=== TASK DIRECTIONS ===
Where the records below show the word "contacts" in a line, please copy that line.

=== GIVEN RECORDS ===

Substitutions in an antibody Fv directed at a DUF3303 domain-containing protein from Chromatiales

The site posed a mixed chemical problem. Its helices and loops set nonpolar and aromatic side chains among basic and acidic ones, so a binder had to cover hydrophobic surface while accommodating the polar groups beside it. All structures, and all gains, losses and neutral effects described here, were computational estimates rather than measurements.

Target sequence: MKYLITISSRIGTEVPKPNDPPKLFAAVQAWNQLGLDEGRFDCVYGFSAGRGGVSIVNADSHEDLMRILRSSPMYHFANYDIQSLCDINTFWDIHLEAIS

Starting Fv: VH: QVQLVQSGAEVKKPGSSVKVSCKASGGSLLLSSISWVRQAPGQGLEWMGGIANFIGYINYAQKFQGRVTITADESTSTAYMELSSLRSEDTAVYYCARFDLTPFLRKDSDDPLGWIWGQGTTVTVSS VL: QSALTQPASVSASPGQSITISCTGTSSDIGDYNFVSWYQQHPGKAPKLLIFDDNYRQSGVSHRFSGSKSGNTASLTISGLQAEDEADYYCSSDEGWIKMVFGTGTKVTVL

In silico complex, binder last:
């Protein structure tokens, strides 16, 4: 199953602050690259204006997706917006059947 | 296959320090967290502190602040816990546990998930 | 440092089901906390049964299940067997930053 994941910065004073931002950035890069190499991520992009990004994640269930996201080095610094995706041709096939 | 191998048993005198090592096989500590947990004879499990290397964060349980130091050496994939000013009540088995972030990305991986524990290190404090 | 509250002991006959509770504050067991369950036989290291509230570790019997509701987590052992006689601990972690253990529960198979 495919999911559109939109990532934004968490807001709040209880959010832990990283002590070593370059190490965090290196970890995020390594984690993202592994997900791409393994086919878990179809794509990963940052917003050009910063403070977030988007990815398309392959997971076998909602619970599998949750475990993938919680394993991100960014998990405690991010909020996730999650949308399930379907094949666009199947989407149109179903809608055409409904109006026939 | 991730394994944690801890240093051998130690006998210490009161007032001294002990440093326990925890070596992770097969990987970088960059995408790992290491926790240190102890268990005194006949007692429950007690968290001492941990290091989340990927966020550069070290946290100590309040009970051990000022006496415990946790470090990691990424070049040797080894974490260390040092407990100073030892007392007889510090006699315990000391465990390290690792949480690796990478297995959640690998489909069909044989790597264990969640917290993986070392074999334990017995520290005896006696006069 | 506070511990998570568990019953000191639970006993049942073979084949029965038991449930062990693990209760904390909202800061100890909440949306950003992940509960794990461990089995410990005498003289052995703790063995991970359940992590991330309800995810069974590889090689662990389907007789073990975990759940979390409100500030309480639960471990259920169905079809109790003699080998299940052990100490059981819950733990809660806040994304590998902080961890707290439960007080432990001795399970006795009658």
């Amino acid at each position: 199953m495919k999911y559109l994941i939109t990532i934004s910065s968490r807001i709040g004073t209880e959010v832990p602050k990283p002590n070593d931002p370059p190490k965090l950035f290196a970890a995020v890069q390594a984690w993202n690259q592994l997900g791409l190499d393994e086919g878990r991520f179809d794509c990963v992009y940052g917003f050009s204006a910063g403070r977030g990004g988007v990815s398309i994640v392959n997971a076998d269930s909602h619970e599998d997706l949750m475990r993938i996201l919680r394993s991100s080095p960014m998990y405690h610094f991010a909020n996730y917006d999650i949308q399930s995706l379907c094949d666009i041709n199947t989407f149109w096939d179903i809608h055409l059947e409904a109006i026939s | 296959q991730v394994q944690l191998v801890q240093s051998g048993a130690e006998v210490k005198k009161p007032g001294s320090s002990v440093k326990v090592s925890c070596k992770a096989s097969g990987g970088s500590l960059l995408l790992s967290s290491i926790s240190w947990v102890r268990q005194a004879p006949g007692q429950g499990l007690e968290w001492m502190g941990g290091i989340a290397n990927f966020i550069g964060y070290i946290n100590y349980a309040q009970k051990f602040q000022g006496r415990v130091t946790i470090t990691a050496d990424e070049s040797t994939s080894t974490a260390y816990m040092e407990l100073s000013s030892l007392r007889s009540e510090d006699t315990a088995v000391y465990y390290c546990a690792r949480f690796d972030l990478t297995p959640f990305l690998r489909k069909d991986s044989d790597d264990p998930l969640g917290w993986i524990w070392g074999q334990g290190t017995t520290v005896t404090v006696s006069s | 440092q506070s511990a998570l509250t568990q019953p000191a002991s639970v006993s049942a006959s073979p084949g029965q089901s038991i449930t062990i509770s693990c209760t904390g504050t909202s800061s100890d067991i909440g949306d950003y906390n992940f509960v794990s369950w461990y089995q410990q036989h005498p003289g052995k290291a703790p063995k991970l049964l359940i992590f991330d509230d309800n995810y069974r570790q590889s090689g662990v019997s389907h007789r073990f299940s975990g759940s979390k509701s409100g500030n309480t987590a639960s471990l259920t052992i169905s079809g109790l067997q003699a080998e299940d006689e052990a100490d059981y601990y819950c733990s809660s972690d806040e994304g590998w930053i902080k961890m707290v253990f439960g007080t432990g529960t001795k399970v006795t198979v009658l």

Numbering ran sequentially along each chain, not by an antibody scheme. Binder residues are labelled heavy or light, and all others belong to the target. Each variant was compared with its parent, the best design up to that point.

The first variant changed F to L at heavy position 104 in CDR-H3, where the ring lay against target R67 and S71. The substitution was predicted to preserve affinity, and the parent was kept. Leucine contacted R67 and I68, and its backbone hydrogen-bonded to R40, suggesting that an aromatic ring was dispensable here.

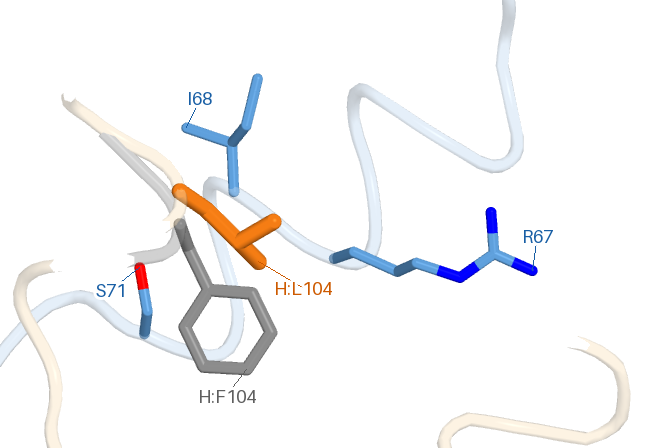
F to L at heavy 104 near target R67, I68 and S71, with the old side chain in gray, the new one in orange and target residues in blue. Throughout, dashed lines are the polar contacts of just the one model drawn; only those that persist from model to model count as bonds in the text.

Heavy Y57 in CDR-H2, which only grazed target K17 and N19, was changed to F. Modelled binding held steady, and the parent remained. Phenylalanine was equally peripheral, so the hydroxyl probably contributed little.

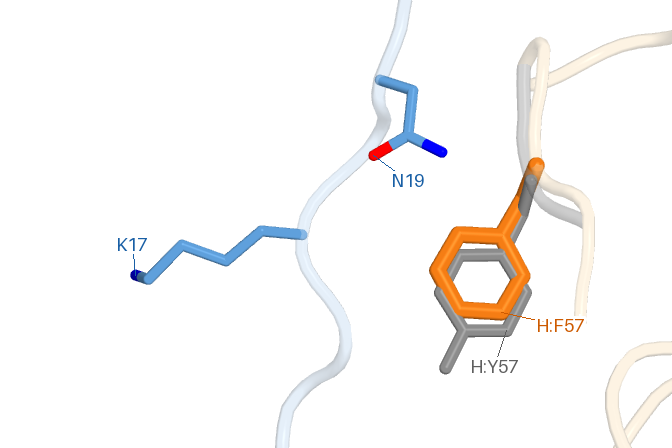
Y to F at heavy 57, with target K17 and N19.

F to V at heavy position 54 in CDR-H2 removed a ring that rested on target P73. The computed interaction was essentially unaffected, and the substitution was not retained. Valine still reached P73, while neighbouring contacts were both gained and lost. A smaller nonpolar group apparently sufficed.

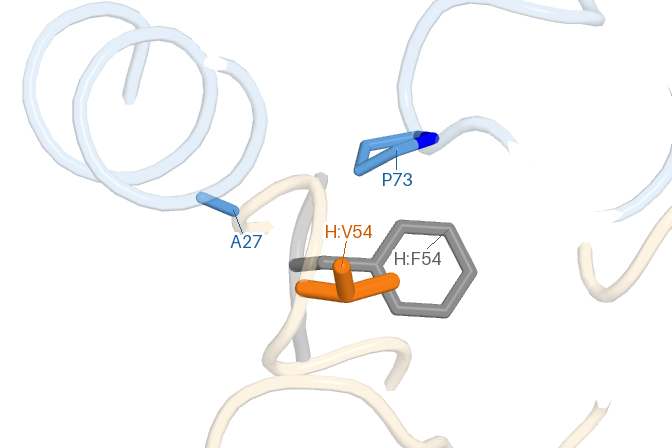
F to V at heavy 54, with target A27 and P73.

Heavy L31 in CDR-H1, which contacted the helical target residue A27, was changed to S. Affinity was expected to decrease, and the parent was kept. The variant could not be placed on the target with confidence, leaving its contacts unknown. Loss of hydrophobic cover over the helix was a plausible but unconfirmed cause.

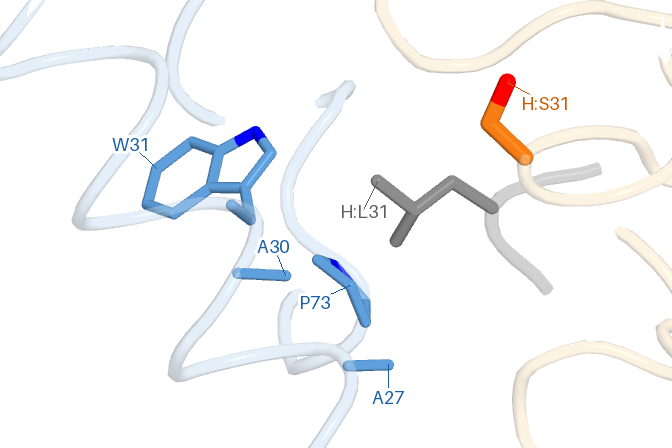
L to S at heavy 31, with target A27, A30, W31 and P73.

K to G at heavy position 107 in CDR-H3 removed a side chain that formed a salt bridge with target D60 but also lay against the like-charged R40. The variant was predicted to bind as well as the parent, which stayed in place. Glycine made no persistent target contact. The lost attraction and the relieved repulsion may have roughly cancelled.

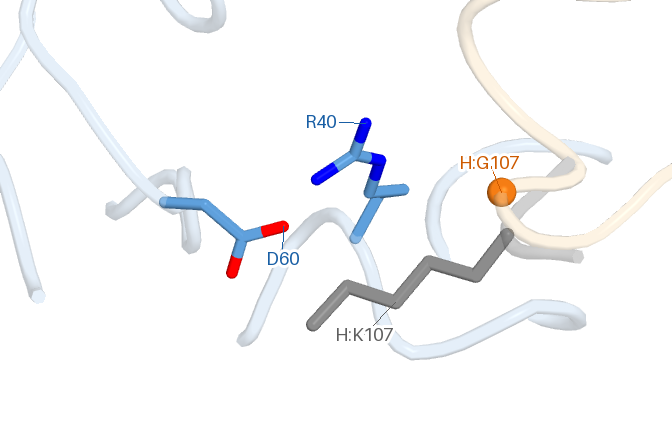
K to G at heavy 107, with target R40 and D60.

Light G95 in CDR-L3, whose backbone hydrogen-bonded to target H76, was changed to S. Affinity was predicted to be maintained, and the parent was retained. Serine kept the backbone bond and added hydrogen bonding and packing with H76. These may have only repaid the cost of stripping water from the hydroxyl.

=== REPLY ===
F to L at heavy 104 near target R67, I68 and S71, with the old side chain in gray, the new one in orange and target residues in blue. Throughout, dashed lines are the polar contacts of just the one model drawn; only those that persist from model to model count as bonds in the text.
F to V at heavy position 54 in CDR-H2 removed a ring that rested on target P73. The computed interaction was essentially unaffected, and the substitution was not retained. Valine still reached P73, while neighbouring contacts were both gained and lost. A smaller nonpolar group apparently sufficed.
Heavy L31 in CDR-H1, which contacted the helical target residue A27, was changed to S. Affinity was expected to decrease, and the parent was kept. The variant could not be placed on the target with confidence, leaving its contacts unknown. Loss of hydrophobic cover over the helix was a plausible but unconfirmed cause.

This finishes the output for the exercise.